### What you need to do
Return each line of the records below that contains the word "acidic".

### Dataset extract
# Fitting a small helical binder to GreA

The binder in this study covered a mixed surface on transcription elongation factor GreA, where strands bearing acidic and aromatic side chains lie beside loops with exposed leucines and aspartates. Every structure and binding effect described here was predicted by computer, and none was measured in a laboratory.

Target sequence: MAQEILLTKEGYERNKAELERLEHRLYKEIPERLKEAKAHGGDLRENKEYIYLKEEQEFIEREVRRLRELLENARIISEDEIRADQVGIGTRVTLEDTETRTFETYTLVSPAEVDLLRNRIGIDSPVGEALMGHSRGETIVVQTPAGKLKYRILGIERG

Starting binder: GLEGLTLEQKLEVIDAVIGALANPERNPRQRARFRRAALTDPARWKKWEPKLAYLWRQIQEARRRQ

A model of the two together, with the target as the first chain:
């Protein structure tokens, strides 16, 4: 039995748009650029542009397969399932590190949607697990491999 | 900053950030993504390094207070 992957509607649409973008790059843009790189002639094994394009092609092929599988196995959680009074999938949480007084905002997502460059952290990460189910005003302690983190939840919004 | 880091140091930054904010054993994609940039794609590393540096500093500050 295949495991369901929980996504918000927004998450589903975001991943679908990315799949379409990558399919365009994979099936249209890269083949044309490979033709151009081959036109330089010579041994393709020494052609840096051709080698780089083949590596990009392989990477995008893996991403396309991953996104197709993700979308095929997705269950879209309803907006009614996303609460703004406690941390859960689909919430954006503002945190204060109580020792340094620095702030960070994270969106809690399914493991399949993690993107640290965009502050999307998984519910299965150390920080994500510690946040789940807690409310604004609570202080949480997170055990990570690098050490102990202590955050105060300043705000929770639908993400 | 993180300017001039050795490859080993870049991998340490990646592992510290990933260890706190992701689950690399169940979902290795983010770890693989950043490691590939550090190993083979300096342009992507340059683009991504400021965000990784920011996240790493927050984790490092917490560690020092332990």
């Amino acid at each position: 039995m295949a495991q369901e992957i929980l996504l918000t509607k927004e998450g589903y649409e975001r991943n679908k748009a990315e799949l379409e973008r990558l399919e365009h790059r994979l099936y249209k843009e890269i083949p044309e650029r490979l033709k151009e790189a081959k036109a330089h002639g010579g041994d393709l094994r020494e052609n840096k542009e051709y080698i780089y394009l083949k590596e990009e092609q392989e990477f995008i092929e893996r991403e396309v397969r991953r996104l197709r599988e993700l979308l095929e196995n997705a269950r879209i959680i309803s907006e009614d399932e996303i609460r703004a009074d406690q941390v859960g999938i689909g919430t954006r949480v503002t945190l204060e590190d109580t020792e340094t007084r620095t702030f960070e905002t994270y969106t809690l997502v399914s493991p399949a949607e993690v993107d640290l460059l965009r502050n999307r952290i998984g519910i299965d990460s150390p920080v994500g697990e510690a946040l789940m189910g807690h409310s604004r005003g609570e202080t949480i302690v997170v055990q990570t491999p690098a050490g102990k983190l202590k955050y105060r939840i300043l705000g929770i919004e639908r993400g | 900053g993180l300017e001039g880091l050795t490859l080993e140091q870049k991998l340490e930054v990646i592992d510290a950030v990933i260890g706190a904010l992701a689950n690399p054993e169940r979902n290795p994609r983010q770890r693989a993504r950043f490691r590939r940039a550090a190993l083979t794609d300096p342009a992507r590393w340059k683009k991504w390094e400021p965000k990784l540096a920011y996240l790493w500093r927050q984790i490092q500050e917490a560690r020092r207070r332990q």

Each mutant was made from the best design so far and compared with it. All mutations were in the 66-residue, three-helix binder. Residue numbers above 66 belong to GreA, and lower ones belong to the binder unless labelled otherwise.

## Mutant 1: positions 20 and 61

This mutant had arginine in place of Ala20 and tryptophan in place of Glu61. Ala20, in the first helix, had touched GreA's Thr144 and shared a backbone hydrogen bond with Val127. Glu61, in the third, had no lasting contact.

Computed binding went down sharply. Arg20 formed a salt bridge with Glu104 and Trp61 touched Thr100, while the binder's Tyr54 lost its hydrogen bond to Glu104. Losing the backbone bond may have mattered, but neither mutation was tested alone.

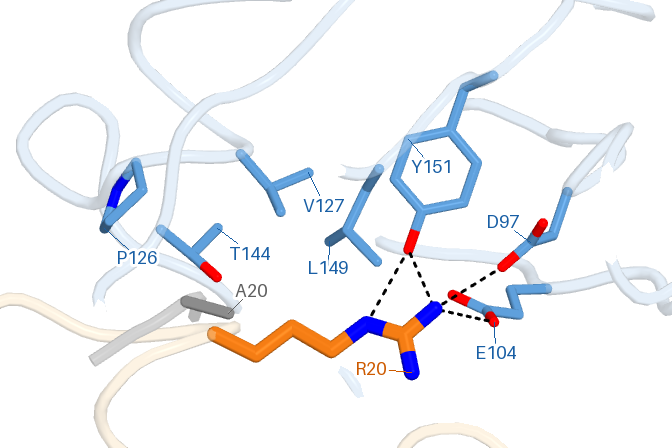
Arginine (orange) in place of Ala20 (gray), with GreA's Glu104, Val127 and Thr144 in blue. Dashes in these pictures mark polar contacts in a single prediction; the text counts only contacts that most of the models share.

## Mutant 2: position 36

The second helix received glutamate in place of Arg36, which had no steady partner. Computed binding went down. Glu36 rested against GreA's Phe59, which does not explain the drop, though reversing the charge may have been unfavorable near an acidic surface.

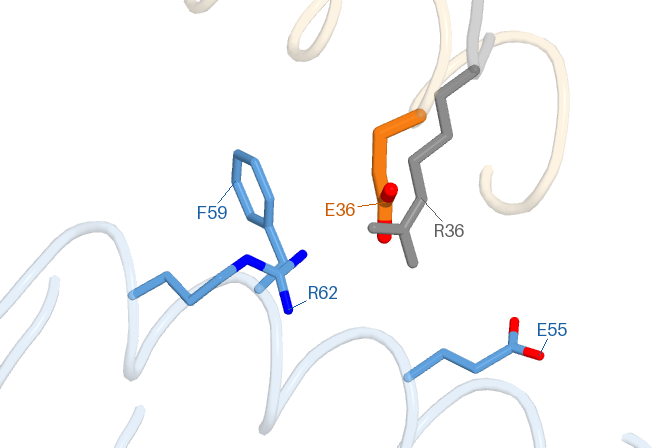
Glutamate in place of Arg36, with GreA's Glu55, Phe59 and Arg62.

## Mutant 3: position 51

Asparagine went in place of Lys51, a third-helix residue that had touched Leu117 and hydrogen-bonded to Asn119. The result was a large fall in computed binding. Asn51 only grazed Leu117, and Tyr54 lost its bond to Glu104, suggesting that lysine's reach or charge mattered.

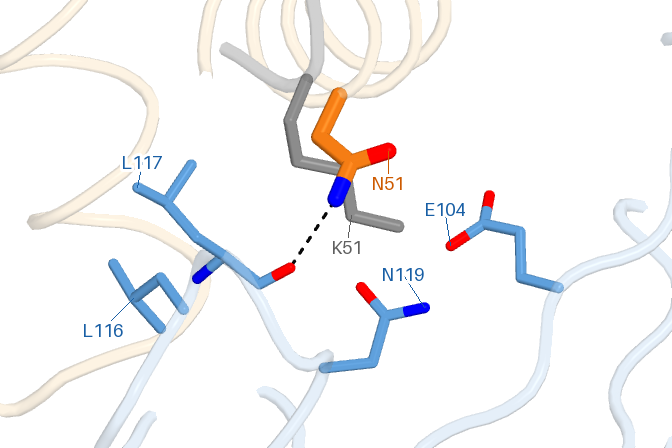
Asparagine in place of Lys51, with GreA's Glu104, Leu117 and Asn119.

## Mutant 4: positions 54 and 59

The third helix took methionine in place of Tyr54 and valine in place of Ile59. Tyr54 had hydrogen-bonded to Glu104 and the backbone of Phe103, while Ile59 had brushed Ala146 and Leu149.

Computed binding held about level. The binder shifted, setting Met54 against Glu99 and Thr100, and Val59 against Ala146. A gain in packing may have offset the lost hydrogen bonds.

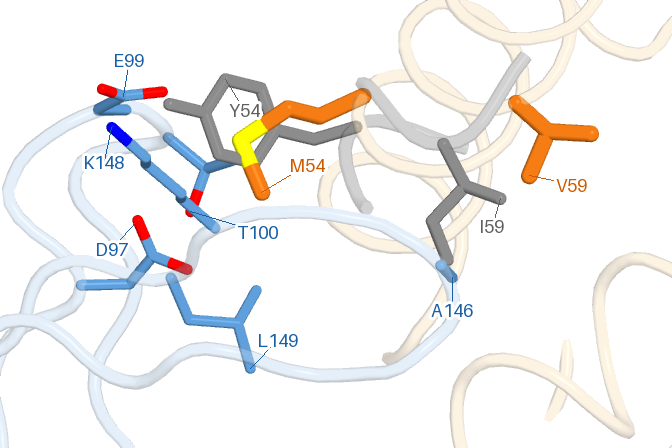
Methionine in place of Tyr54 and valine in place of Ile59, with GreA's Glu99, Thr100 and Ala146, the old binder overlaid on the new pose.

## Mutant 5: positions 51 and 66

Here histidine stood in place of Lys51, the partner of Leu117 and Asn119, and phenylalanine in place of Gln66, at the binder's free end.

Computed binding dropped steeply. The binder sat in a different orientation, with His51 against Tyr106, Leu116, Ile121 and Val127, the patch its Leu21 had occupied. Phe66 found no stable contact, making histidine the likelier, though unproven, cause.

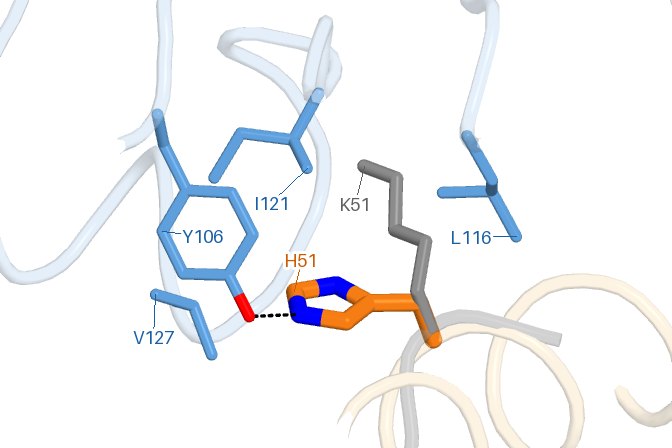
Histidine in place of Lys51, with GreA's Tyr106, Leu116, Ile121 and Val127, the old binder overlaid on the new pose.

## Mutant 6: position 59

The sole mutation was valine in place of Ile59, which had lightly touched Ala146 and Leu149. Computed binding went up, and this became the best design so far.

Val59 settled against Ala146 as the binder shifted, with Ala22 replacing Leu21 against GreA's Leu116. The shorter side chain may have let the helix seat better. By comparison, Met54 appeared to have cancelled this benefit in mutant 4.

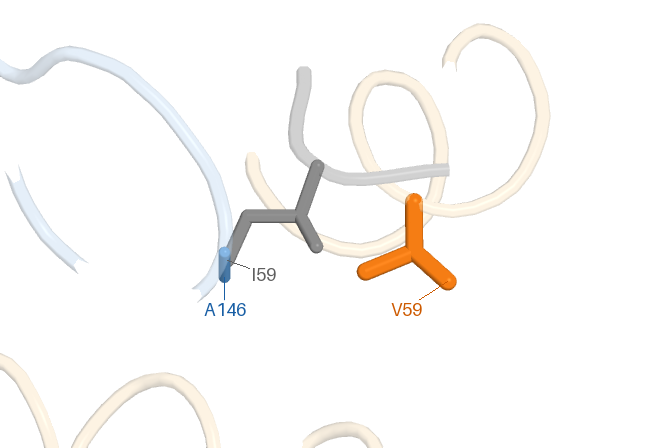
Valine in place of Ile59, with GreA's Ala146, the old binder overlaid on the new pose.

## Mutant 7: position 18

### Written solution
The binder in this study covered a mixed surface on transcription elongation factor GreA, where strands bearing acidic and aromatic side chains lie beside loops with exposed leucines and aspartates. Every structure and binding effect described here was predicted by computer, and none was measured in a laboratory.
The second helix received glutamate in place of Arg36, which had no steady partner. Computed binding went down. Glu36 rested against GreA's Phe59, which does not explain the drop, though reversing the charge may have been unfavorable near an acidic surface.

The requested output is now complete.